9 Sur la base des informations dont elle disposait, la Commission a adressé à la République portugaise, le 18 octobre 2006, une lettre de mise en demeure dans laquelle elle alléguait que, en prévoyant, dans le décret-loi n° 177/92, de subordonner le remboursement des dépenses relatives à des prestations non hospitalières exposées dans un autre État membre à l’octroi d’une autorisation préalable, qui n’est accordée que dans des conditions limitées, la République portugaise ne s’est pas conformée aux obligations qui lui incombent au titre de l’article 49 CE.

10 Par lettre du 12 janvier 2007, la République portugaise a répondu qu’elle comprenait «difficilement que les services de santé puissent être soumis aux principes du marché intérieur», et que «la position adoptée par l’État portugais sur la base de l’interprétation constante de la Cour de justice des Communautés européennes pouvait être considérée au sens large, et amener à conclure que la législation d’un État membre subordonne la prise en charge des soins de santé à l’octroi d’une autorisation préalable».

11 Au vu de ces éléments de réponse, la Commission a, le 29 juin 2007, adressé à la République portugaise un avis motivé dans lequel elle a indiqué que la réponse de cette dernière ne contenait pas d’éléments nouveaux susceptibles de remettre en cause les principes fondamentaux et la jurisprudence constante de la Cour, et l’invitait à prendre les mesures nécessaires pour se conformer à l’avis motivé dans un délai de deux mois.

12 Dans sa réponse audit avis motivé, datée du 4 septembre 2007, la République portugaise a soutenu que «le décret-loi n° 177/92 ne faisait pas obstacle à l’application de la législation communautaire en matière d’accès des citoyens portugais aux soins de santé dans l’espace de l’Union européenne ou de droits fondamentaux des citoyens européens consacrés par le traité sur l’Union européenne».

13 Le 12 février 2008, la République portugaise a informé la Commission de son intention de «poursuivre la réflexion interne sur les conséquences financières du système», une réflexion qui nécessiterait un délai supplémentaire d’un mois au minimum compte tenu d’une modification récente de la composition du gouvernement.

14 À la suite d’un rappel qui lui a été adressé par la Commission le 18 juin 2008, la République portugaise a réitéré, par lettre du 24 juillet 2008, la position défendue en réponse à l’avis motivé.

15 Le 15 avril 2009, la Commission a adressé à la République portugaise un avis motivé complémentaire afin de préciser la portée de l’infraction au droit communautaire qui lui était reprochée.

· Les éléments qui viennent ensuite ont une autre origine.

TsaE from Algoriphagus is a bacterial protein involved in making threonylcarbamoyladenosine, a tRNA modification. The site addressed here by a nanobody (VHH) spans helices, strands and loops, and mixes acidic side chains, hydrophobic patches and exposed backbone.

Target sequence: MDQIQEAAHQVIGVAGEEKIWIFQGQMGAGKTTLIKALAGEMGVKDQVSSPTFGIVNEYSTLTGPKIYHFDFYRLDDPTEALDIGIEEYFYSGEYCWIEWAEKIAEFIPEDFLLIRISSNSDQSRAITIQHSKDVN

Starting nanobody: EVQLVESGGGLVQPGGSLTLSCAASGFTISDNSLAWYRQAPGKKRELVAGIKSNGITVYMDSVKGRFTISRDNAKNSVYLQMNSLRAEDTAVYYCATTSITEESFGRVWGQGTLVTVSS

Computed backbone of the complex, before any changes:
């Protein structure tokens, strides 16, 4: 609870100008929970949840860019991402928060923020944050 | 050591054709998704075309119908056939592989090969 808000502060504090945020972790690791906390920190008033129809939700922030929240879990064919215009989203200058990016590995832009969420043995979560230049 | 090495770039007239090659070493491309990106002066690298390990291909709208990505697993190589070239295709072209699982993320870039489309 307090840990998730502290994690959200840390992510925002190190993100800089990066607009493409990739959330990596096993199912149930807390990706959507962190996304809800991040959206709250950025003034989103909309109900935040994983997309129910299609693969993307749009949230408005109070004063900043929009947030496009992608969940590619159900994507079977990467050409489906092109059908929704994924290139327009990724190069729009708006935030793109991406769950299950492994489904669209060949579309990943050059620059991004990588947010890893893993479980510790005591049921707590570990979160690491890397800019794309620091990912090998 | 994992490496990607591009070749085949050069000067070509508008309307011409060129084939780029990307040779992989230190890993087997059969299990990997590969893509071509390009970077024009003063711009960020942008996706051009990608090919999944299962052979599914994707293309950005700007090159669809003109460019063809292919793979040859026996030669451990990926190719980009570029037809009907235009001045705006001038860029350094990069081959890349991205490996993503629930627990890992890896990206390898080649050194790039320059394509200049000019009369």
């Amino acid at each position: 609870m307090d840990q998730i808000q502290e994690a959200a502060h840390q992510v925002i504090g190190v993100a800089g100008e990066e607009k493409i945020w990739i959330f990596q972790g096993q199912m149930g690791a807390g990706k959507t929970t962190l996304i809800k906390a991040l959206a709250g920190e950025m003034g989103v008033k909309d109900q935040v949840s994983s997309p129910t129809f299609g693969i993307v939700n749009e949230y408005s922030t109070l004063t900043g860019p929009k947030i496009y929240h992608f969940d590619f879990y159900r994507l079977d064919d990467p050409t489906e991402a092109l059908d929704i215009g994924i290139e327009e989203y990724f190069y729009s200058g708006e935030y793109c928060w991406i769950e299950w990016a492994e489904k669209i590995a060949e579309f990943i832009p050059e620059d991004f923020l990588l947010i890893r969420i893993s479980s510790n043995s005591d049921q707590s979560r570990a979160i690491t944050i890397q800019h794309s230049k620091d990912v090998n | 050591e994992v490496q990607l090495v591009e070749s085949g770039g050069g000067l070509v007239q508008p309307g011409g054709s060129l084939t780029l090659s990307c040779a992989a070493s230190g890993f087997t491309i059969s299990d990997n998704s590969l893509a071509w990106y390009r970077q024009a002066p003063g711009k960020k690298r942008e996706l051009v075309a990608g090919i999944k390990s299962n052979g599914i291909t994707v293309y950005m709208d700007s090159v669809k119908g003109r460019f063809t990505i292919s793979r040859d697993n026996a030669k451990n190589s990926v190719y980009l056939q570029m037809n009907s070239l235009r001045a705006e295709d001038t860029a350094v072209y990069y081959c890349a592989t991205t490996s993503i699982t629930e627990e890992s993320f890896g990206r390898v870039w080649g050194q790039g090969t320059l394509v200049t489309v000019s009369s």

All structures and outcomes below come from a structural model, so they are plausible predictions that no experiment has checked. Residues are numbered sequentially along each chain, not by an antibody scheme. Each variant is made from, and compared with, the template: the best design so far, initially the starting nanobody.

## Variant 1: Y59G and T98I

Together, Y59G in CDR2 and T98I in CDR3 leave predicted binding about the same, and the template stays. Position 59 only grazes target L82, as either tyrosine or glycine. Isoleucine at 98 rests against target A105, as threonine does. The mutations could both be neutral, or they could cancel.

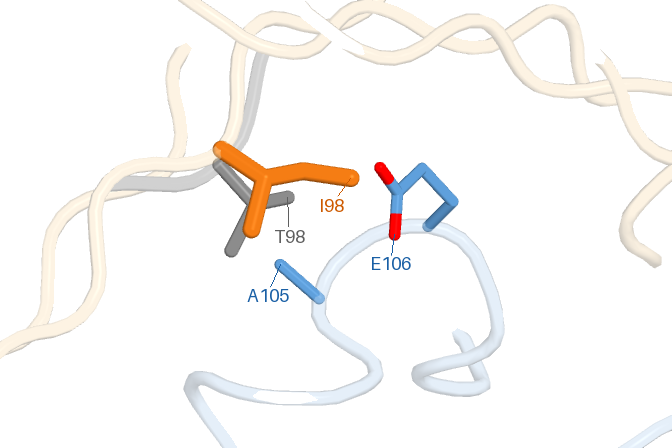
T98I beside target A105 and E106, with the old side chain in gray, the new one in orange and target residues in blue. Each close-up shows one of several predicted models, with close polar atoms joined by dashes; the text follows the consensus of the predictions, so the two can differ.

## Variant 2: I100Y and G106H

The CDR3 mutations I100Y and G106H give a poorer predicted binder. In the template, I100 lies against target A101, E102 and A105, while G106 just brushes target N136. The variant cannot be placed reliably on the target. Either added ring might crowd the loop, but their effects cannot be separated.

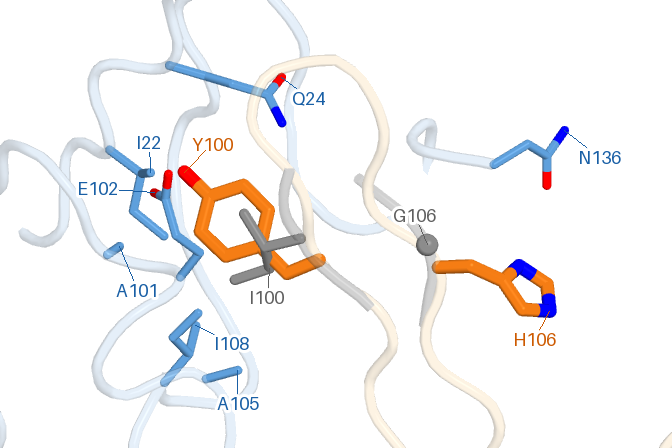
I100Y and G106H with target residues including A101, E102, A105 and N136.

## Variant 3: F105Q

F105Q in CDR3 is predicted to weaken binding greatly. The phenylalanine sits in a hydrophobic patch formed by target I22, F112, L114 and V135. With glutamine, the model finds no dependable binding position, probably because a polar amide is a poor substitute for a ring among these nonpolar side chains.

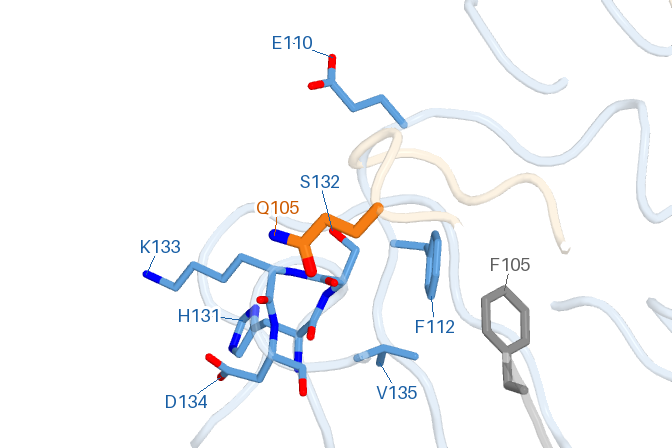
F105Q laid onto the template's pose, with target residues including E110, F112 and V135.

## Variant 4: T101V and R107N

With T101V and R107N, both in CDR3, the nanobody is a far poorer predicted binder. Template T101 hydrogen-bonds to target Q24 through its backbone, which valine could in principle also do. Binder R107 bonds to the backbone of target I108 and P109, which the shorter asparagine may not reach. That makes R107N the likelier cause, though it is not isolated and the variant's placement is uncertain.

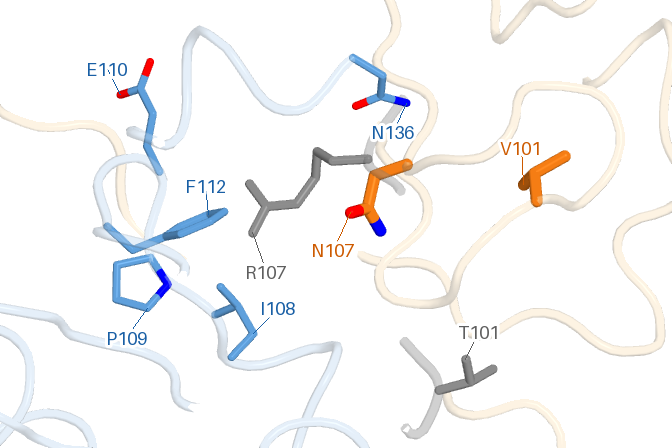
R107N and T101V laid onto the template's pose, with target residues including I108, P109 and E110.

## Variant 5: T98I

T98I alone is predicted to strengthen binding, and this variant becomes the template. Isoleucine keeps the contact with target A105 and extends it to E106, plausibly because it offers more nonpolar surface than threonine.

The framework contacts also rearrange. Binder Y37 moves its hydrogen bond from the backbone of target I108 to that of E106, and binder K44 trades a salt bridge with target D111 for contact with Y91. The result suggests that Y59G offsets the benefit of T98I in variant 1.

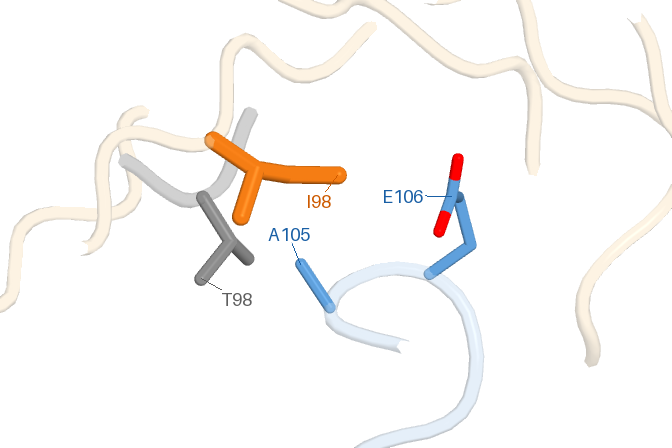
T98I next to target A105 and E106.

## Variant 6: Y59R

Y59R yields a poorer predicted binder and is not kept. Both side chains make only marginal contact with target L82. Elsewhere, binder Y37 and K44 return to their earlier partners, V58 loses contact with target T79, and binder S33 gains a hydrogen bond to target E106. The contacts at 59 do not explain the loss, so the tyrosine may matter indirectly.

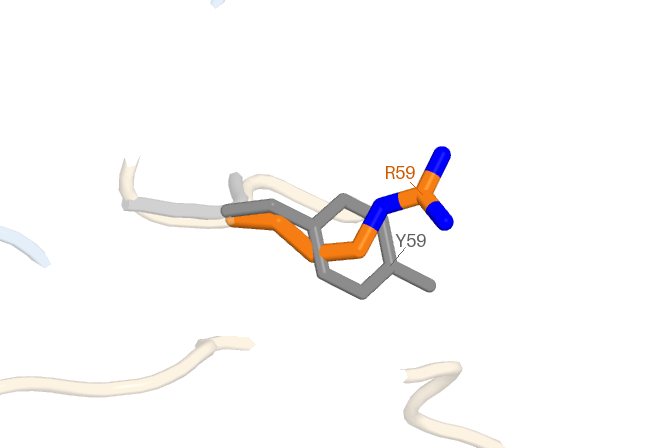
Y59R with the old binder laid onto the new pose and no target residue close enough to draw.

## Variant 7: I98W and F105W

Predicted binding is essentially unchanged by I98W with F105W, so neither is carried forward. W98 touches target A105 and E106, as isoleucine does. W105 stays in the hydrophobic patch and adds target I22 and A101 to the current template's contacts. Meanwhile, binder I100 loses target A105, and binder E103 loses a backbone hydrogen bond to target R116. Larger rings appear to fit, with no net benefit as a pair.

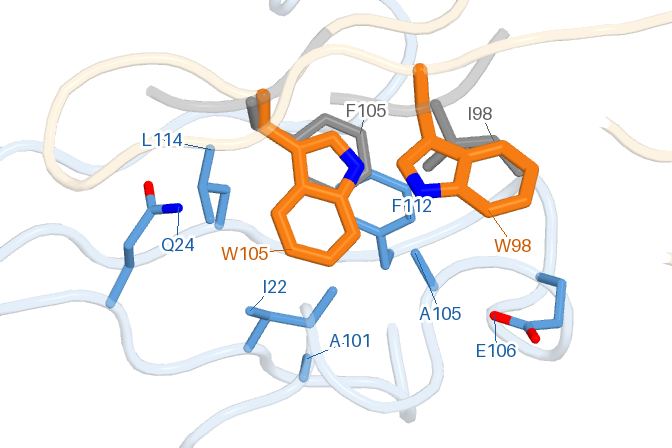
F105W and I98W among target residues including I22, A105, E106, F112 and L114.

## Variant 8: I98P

La Commission considère que, en ne prévoyant pas dans le décret-loi n° 177/92 ou dans aucune autre mesure du droit national la possibilité de remboursement des prestations non hospitalières dispensées dans un autre État membre, si ce n’est dans les situations prévues par le droit communautaire dans le règlement n° 1408/71, la République portugaise ne respecte pas les obligations qui lui incombent au titre de l’article 49 CE, tel qu’interprété par la jurisprudence de la Cour.

16 Par lettre du 15 mai 2009, les autorités portugaises ont répondu à l’avis motivé complémentaire que «le remboursement des dépenses engagées pour des traitements à l’étranger par les bénéficiaires du SNS est prévu par le décret-loi n° 177/92» et que «la législation portugaise n’exclut pas le remboursement des frais médicaux encourus à l’étranger par un bénéficiaire du SNS, même sous la forme d’une consultation auprès d’un médecin spécialiste, dès lors que la procédure d’attestation préalable du besoin clinique est respectée».

17 N’étant pas satisfaite par ces explications, la Commission a décidé d’introduire le présent recours.